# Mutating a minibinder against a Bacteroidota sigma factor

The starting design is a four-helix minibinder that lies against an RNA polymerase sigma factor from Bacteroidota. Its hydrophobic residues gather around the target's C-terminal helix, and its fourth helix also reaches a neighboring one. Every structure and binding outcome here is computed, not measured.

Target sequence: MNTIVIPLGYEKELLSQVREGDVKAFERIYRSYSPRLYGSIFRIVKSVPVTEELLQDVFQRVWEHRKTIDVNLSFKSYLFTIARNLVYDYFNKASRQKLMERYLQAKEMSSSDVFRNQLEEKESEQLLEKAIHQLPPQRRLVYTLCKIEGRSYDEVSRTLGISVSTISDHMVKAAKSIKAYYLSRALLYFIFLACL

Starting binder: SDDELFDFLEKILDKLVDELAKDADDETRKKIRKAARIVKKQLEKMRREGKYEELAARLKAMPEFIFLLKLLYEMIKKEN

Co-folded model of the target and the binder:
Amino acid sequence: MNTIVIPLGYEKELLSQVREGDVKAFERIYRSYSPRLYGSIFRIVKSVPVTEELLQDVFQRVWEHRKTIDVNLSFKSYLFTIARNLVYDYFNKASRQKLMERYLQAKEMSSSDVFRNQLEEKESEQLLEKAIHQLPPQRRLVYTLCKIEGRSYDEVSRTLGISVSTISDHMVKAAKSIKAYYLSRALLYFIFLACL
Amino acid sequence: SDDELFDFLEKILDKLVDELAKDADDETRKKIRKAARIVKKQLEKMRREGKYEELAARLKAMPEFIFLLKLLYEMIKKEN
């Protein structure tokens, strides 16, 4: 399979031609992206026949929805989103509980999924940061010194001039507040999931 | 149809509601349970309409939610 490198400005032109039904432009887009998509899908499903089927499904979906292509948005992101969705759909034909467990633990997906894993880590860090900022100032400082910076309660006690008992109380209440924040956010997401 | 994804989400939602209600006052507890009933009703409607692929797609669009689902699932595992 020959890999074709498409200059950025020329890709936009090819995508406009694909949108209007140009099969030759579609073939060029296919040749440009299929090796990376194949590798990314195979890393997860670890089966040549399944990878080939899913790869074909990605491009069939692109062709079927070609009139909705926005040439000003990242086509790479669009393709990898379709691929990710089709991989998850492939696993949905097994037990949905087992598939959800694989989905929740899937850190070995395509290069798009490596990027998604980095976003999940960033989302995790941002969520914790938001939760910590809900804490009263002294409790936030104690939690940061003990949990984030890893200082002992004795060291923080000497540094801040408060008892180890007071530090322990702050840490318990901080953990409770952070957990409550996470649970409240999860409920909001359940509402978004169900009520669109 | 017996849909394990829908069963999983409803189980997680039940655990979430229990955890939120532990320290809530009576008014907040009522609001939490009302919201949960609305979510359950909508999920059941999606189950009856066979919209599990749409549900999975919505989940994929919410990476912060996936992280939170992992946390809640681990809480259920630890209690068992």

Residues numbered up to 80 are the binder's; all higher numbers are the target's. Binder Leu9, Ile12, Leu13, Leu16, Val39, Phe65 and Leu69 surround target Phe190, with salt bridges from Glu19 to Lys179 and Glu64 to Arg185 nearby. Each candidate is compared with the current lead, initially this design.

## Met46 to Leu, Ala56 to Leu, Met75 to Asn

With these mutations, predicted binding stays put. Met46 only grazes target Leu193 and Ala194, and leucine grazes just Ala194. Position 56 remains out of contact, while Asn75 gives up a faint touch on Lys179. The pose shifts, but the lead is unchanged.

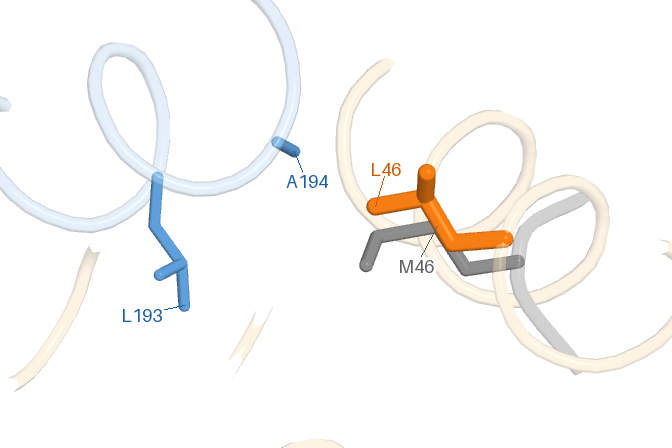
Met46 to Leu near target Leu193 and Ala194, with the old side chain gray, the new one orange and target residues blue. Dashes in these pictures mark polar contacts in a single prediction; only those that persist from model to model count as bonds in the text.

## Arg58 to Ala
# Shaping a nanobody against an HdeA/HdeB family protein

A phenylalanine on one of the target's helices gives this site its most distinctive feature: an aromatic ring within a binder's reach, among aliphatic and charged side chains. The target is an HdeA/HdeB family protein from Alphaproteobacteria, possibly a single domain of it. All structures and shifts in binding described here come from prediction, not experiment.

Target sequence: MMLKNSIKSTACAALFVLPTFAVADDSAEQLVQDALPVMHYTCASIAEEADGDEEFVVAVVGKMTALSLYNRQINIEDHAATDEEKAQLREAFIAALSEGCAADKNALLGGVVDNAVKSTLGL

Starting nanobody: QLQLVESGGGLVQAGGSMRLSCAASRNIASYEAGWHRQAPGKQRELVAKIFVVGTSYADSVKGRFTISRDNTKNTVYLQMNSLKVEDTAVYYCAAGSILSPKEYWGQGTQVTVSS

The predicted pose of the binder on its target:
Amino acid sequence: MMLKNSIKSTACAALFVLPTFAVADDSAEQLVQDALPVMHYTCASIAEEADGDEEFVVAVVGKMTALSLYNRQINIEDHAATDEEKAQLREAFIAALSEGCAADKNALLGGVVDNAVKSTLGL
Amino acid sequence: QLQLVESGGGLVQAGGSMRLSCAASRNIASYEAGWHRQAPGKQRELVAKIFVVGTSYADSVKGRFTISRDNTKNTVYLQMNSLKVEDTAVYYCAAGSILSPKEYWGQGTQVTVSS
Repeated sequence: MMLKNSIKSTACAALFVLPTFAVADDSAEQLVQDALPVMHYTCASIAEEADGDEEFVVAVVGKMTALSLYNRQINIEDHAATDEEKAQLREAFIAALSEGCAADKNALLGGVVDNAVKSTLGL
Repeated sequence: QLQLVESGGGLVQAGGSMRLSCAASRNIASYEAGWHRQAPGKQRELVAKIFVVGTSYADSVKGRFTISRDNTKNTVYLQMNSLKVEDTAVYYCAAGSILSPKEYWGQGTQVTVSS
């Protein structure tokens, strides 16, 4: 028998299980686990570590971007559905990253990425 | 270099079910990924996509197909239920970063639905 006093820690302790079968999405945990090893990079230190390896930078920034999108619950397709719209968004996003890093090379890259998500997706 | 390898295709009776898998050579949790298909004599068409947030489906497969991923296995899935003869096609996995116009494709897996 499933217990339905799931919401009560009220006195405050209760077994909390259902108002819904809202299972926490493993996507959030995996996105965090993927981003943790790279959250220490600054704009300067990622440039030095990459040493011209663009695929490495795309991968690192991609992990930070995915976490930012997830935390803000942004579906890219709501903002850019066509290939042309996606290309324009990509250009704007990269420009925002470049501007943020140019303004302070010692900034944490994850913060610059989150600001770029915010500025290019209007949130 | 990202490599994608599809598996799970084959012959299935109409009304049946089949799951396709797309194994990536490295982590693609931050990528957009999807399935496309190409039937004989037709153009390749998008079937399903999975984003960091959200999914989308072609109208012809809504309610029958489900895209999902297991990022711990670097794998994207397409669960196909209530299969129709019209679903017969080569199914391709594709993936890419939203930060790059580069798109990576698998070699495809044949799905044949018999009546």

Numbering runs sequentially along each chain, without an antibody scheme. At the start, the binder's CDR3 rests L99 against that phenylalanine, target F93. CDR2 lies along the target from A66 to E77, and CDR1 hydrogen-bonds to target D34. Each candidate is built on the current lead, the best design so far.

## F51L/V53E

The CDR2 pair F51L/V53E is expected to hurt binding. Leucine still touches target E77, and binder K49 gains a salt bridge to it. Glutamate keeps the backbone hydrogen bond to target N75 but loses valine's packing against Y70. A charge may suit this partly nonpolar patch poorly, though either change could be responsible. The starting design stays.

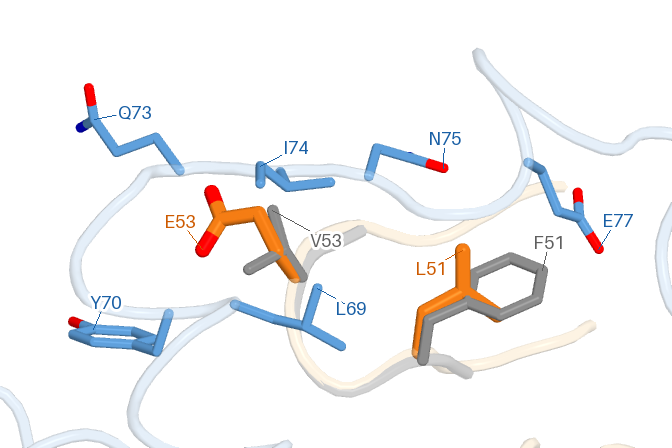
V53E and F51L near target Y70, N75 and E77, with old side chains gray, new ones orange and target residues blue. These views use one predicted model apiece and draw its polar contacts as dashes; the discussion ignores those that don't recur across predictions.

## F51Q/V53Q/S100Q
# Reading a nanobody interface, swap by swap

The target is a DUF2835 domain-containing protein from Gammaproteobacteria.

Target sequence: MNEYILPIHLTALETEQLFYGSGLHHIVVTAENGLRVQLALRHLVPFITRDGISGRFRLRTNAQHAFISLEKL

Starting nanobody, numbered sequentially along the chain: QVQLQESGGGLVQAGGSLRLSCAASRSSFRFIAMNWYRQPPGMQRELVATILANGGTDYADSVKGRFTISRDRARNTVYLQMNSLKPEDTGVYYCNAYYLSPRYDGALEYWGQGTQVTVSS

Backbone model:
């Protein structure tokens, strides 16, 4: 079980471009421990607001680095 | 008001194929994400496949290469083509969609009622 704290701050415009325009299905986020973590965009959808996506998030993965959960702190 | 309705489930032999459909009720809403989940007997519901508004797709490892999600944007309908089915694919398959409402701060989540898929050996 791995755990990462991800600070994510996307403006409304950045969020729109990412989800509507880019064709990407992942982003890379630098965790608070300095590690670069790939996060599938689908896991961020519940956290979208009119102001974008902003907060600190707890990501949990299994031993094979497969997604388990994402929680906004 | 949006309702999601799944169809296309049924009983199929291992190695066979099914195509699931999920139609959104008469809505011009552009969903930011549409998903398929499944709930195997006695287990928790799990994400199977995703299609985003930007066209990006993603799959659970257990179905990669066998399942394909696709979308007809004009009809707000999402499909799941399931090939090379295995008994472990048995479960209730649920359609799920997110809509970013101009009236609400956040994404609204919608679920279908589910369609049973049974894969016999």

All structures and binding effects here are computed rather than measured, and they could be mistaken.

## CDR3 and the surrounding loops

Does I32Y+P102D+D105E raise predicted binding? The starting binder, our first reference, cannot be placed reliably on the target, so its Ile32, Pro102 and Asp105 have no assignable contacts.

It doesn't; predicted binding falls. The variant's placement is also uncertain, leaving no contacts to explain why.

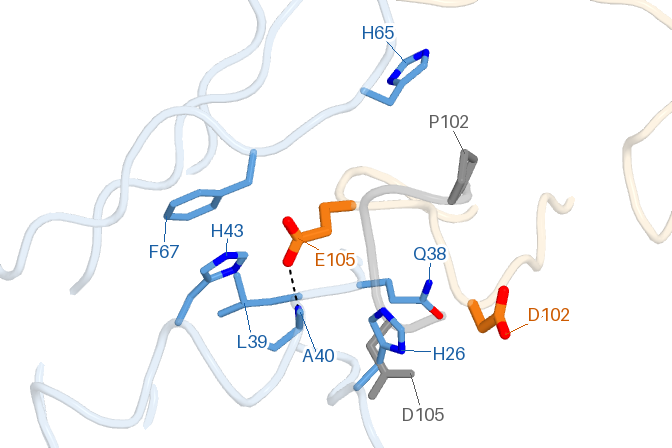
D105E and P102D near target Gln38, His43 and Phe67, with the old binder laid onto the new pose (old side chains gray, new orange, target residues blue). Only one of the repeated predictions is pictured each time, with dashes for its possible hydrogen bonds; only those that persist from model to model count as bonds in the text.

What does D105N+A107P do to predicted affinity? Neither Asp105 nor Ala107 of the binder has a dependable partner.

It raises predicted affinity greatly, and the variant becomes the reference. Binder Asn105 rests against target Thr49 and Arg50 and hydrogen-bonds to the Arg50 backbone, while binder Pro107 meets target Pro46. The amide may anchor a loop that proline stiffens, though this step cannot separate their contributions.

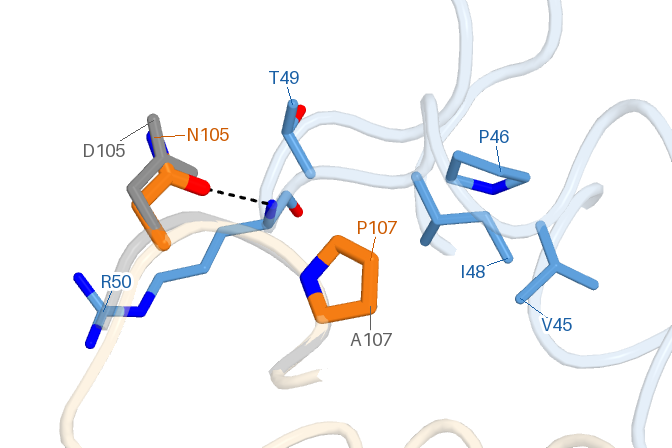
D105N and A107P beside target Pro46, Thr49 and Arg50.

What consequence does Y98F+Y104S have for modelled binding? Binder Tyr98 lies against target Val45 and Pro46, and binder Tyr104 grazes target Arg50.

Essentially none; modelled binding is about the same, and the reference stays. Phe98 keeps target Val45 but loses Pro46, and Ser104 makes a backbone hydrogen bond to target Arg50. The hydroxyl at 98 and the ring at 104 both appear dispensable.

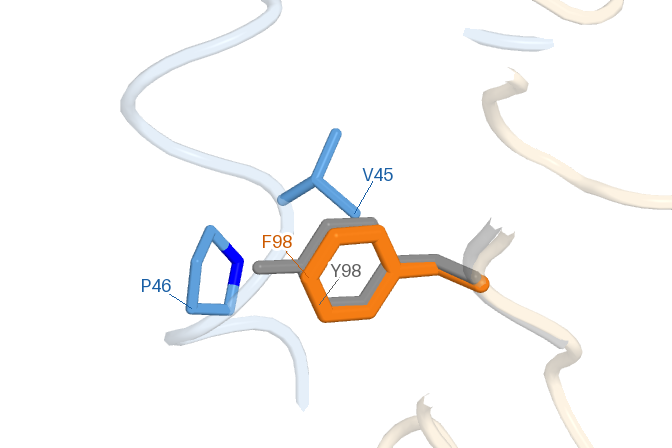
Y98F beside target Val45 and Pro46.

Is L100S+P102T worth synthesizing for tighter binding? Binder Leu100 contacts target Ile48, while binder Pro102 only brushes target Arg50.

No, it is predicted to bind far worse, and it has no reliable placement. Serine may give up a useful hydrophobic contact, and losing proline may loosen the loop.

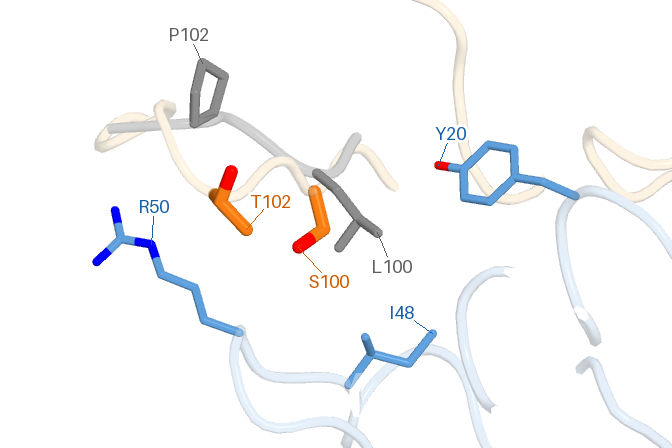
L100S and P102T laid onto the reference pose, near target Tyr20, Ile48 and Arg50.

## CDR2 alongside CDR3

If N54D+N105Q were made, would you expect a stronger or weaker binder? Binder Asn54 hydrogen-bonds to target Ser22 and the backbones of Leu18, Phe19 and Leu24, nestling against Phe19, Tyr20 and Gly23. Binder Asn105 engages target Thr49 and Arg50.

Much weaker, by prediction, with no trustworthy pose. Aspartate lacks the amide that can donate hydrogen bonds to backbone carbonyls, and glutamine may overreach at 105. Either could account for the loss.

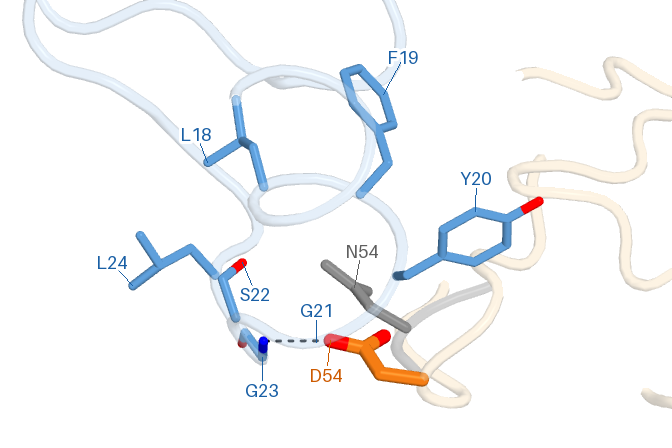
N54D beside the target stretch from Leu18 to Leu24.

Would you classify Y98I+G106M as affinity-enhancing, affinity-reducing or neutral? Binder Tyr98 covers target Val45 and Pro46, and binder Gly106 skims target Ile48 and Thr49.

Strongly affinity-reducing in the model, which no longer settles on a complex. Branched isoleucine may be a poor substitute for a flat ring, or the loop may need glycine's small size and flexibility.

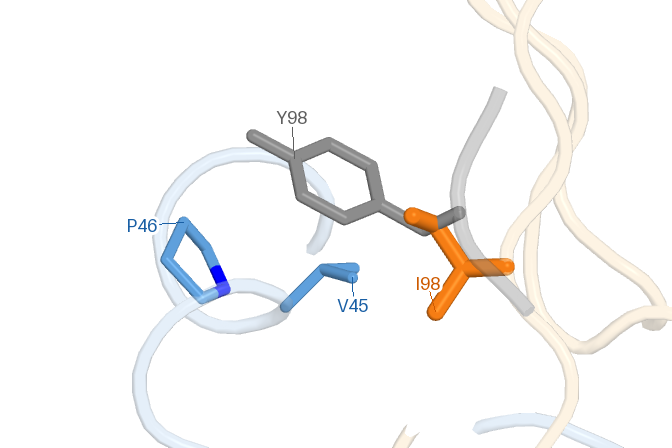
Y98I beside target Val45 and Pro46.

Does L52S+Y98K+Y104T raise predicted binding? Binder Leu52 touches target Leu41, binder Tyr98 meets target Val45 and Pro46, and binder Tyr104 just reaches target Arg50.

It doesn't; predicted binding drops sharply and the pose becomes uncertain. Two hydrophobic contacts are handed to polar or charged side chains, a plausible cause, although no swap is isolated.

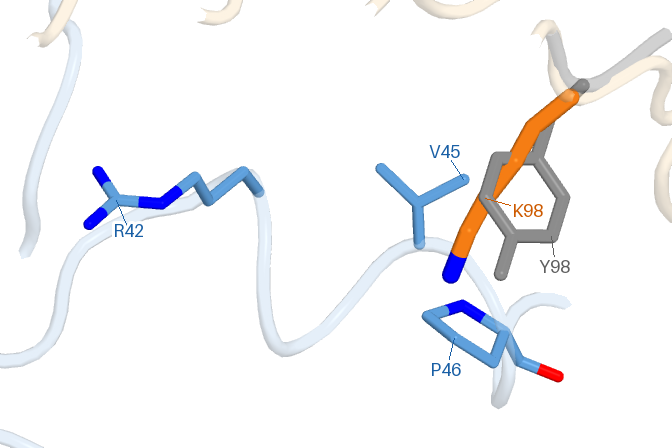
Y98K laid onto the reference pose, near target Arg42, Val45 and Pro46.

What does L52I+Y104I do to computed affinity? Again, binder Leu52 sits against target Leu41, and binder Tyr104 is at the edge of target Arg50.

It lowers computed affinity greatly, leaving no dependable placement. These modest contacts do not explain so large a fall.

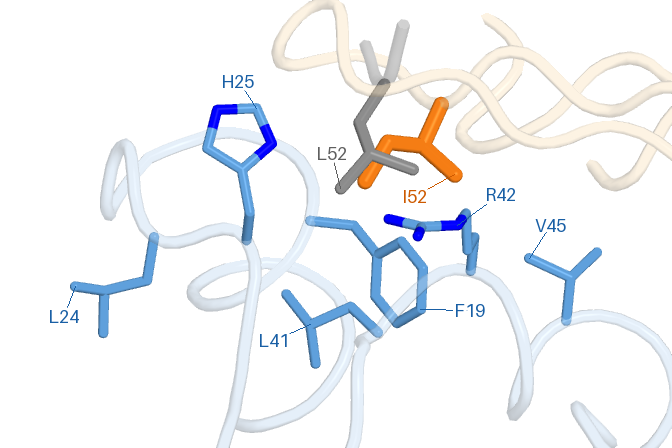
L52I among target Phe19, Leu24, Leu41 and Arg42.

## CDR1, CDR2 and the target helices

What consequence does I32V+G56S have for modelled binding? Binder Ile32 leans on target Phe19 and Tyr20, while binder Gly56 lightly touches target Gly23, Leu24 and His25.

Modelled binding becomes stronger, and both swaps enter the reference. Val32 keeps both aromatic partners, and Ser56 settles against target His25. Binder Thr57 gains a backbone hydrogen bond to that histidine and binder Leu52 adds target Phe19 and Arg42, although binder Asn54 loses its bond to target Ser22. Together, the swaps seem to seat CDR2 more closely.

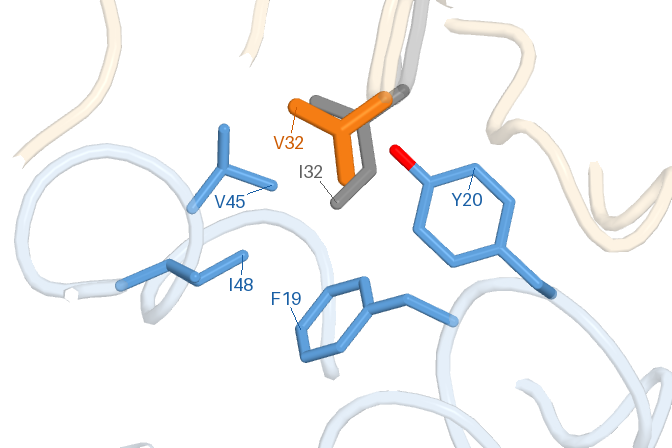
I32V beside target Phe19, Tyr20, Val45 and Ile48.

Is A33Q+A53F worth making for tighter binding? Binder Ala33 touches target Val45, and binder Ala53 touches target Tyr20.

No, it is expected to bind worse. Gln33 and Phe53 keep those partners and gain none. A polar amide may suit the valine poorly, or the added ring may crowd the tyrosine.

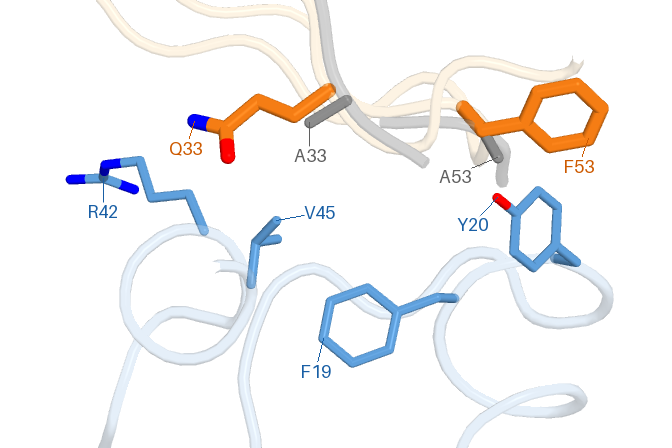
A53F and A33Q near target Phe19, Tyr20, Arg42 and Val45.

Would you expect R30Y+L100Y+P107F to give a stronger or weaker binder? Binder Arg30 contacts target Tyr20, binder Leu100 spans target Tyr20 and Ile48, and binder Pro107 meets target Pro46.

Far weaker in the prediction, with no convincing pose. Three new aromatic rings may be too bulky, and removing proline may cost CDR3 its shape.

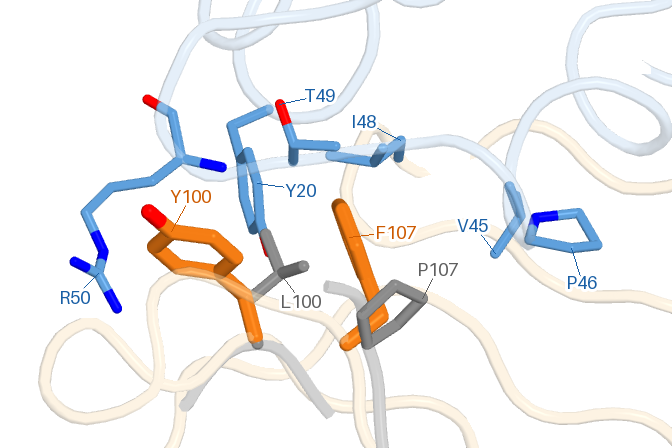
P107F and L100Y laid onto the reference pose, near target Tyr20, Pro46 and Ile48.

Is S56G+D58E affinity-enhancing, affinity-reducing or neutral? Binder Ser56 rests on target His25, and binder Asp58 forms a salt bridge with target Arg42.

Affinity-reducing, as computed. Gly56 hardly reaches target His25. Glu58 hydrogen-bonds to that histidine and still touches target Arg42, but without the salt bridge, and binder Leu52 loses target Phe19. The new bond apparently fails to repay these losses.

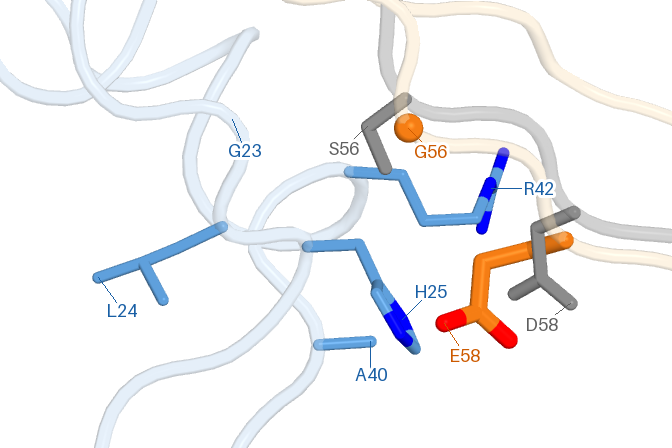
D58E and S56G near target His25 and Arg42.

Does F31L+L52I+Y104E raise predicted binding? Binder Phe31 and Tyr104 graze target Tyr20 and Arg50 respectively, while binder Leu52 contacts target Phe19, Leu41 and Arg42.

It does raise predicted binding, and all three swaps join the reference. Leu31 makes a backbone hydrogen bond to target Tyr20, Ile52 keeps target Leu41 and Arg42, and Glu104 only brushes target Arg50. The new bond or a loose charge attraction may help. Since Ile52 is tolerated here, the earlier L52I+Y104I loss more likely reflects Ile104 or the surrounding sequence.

^^^^

→ **Work order**
Look above for the line with "Essentially none; modelled" and copy exactly from it through the line with "Strongly affinity-reducing in", both included. Omit the pictures.

→ **Exercise output**
Essentially none; modelled binding is about the same, and the reference stays. Phe98 keeps target Val45 but loses Pro46, and Ser104 makes a backbone hydrogen bond to target Arg50. The hydroxyl at 98 and the ring at 104 both appear dispensable.

Y98F beside target Val45 and Pro46.

Is L100S+P102T worth synthesizing for tighter binding? Binder Leu100 contacts target Ile48, while binder Pro102 only brushes target Arg50.

No, it is predicted to bind far worse, and it has no reliable placement. Serine may give up a useful hydrophobic contact, and losing proline may loosen the loop.

L100S and P102T laid onto the reference pose, near target Tyr20, Ile48 and Arg50.

## CDR2 alongside CDR3

If N54D+N105Q were made, would you expect a stronger or weaker binder? Binder Asn54 hydrogen-bonds to target Ser22 and the backbones of Leu18, Phe19 and Leu24, nestling against Phe19, Tyr20 and Gly23. Binder Asn105 engages target Thr49 and Arg50.

Much weaker, by prediction, with no trustworthy pose. Aspartate lacks the amide that can donate hydrogen bonds to backbone carbonyls, and glutamine may overreach at 105. Either could account for the loss.

N54D beside the target stretch from Leu18 to Leu24.

Would you classify Y98I+G106M as affinity-enhancing, affinity-reducing or neutral? Binder Tyr98 covers target Val45 and Pro46, and binder Gly106 skims target Ile48 and Thr49.

Strongly affinity-reducing in the model, which no longer settles on a complex. Branched isoleucine may be a poor substitute for a flat ring, or the loop may need glycine's small size and flexibility.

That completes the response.